### EXTRACTED INFORMATION
○ ○ ○

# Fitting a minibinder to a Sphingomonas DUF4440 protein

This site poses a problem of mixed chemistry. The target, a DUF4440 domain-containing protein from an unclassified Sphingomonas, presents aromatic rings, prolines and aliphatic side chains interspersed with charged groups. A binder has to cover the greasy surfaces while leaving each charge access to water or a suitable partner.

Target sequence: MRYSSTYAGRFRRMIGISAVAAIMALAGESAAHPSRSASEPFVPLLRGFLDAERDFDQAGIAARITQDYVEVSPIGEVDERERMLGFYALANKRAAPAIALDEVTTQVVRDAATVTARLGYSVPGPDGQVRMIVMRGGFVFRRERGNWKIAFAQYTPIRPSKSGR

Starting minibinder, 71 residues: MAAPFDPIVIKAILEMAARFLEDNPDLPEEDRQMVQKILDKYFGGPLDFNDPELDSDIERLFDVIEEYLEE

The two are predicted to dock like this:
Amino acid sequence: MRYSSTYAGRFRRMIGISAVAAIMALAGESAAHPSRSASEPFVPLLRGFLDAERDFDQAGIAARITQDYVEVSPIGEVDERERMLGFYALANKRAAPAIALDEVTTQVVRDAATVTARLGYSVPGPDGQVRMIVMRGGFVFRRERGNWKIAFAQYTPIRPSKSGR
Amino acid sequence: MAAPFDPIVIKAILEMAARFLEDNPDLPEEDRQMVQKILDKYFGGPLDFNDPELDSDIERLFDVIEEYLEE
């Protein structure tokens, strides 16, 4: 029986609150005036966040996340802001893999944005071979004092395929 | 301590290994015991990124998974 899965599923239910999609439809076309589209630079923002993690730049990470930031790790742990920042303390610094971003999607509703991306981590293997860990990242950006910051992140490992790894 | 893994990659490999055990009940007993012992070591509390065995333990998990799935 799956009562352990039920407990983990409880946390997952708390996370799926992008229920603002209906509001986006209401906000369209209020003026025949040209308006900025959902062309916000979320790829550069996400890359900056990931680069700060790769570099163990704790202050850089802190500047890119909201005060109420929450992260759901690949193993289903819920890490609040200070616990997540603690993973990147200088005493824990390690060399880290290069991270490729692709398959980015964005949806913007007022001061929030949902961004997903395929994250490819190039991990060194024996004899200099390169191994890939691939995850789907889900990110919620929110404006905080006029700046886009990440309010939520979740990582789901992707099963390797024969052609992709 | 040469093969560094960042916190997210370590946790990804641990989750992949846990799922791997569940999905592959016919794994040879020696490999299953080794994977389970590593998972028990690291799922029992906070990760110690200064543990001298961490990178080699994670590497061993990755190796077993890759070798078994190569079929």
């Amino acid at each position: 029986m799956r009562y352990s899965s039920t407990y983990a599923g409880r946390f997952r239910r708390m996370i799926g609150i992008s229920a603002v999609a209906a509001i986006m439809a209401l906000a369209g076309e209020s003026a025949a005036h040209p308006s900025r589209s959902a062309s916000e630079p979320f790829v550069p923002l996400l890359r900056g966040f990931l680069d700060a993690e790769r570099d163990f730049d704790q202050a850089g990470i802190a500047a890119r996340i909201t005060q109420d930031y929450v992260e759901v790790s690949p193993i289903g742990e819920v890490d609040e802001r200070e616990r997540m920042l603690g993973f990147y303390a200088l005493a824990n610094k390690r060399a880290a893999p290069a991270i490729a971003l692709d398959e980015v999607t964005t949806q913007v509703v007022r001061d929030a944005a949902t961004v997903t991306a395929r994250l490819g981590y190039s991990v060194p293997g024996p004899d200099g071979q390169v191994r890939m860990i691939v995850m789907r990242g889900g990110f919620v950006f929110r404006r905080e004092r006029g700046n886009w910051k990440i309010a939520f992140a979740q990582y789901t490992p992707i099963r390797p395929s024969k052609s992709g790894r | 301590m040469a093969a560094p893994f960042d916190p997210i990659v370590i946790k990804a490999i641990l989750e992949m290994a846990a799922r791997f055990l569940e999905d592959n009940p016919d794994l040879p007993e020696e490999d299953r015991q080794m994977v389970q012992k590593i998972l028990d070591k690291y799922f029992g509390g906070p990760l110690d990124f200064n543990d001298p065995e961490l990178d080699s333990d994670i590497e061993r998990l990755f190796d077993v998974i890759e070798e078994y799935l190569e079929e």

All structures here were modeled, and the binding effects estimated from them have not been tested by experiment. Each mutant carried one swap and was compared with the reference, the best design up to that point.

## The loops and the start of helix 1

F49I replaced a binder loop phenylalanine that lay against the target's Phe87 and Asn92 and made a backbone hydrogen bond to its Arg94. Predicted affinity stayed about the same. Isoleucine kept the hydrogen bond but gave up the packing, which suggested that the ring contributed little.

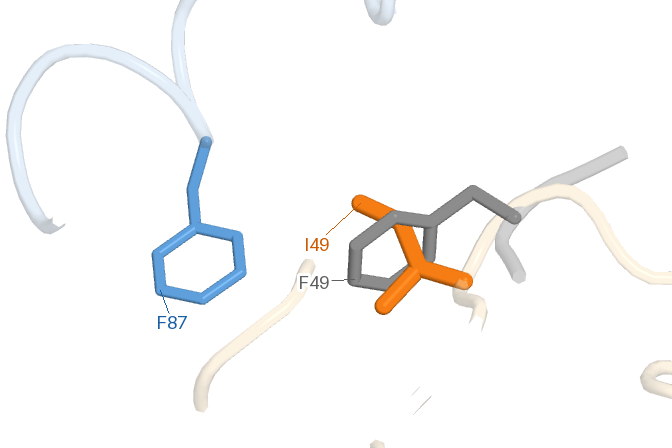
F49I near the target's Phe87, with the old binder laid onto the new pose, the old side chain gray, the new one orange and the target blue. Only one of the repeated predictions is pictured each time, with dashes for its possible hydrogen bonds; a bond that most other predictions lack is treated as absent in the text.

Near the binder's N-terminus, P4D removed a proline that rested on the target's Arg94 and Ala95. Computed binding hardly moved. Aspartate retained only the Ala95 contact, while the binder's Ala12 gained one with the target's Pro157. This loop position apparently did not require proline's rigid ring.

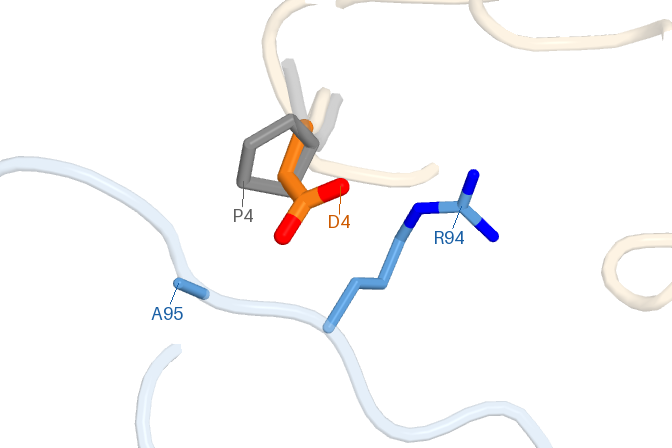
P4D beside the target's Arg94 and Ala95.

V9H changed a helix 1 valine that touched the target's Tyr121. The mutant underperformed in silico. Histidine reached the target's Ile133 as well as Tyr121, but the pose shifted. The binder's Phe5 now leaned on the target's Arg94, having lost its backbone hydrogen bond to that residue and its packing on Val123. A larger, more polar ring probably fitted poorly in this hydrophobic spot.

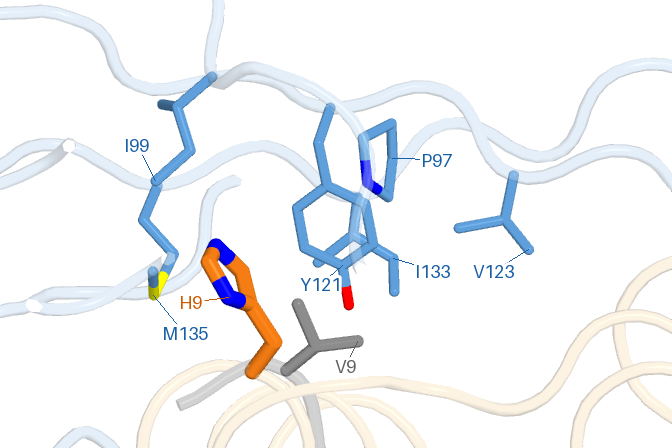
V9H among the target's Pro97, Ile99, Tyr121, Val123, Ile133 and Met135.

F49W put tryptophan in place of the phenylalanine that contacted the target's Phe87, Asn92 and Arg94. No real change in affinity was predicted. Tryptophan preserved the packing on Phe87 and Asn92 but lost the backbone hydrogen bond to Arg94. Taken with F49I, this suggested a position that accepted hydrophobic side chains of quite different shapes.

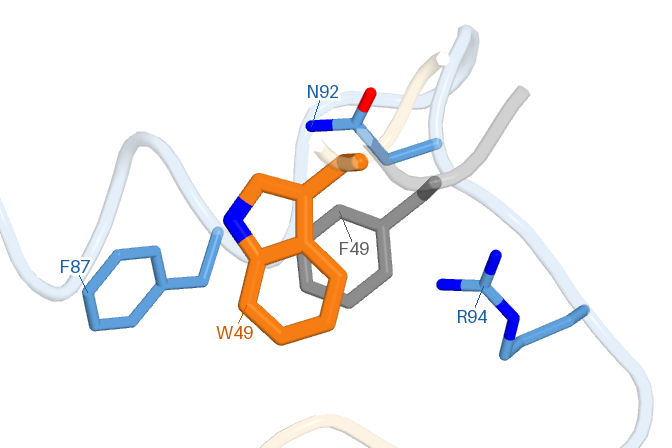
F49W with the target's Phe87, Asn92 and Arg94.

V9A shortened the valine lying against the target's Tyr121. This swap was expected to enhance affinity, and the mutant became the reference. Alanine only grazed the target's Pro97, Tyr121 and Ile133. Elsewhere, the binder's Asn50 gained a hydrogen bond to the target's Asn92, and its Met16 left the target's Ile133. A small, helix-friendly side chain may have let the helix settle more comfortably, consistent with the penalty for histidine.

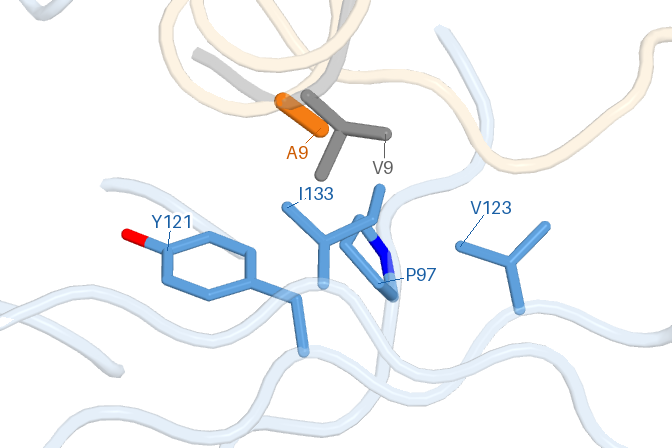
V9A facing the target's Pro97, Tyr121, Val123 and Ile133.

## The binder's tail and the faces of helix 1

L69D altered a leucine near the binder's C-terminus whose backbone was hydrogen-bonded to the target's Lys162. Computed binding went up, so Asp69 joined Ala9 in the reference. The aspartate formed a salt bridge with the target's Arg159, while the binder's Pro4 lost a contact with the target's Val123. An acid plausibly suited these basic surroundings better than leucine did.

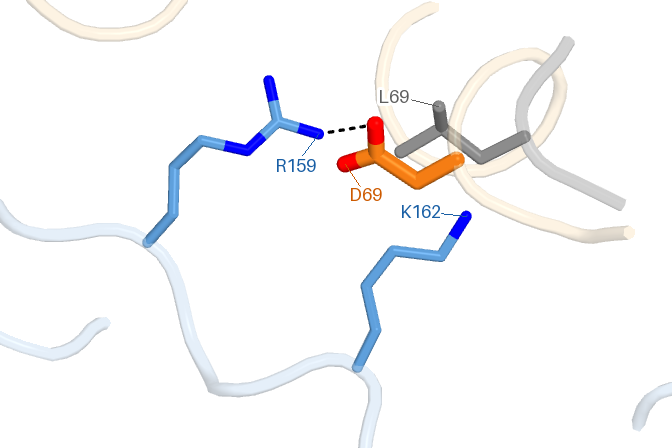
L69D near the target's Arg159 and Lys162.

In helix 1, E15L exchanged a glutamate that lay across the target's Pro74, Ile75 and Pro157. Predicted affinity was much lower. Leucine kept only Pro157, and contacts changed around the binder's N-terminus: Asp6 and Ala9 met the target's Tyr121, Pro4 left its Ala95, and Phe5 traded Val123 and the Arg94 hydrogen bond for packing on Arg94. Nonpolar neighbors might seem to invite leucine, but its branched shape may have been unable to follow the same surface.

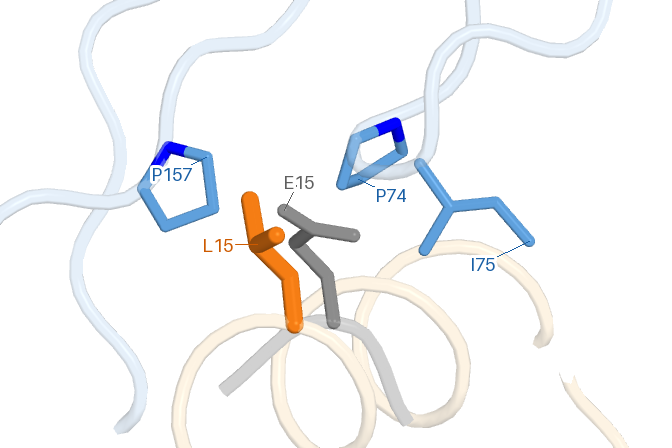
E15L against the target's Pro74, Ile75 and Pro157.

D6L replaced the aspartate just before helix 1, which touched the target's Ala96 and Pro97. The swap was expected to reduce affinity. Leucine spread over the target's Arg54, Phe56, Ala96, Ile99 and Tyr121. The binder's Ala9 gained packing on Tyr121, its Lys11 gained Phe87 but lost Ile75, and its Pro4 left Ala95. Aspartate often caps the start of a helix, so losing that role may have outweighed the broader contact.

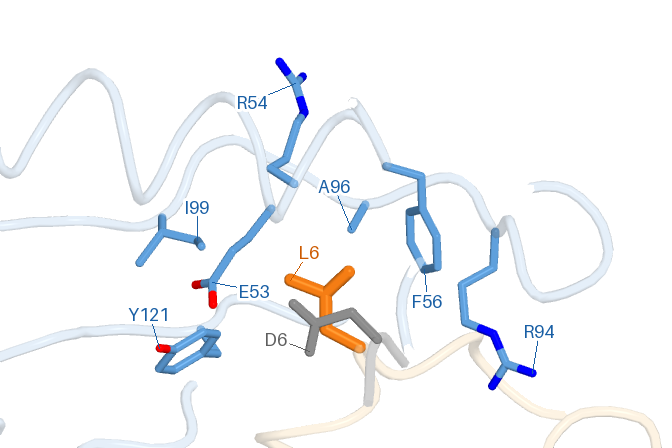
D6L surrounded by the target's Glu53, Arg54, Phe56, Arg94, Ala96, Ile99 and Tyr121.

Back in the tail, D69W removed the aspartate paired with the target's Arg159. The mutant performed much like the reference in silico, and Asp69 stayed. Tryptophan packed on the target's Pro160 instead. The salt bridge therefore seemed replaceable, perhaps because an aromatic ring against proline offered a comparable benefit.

○ ○ ○

### EXERCISE DESCRIPTION
Report all lines of the data that include the word "stayed".

### PROBLEM SOLUTION
F49I replaced a binder loop phenylalanine that lay against the target's Phe87 and Asn92 and made a backbone hydrogen bond to its Arg94. Predicted affinity stayed about the same. Isoleucine kept the hydrogen bond but gave up the packing, which suggested that the ring contributed little.
Back in the tail, D69W removed the aspartate paired with the target's Arg159. The mutant performed much like the reference in silico, and Asp69 stayed. Tryptophan packed on the target's Pro160 instead. The salt bridge therefore seemed replaceable, perhaps because an aromatic ring against proline offered a comparable benefit.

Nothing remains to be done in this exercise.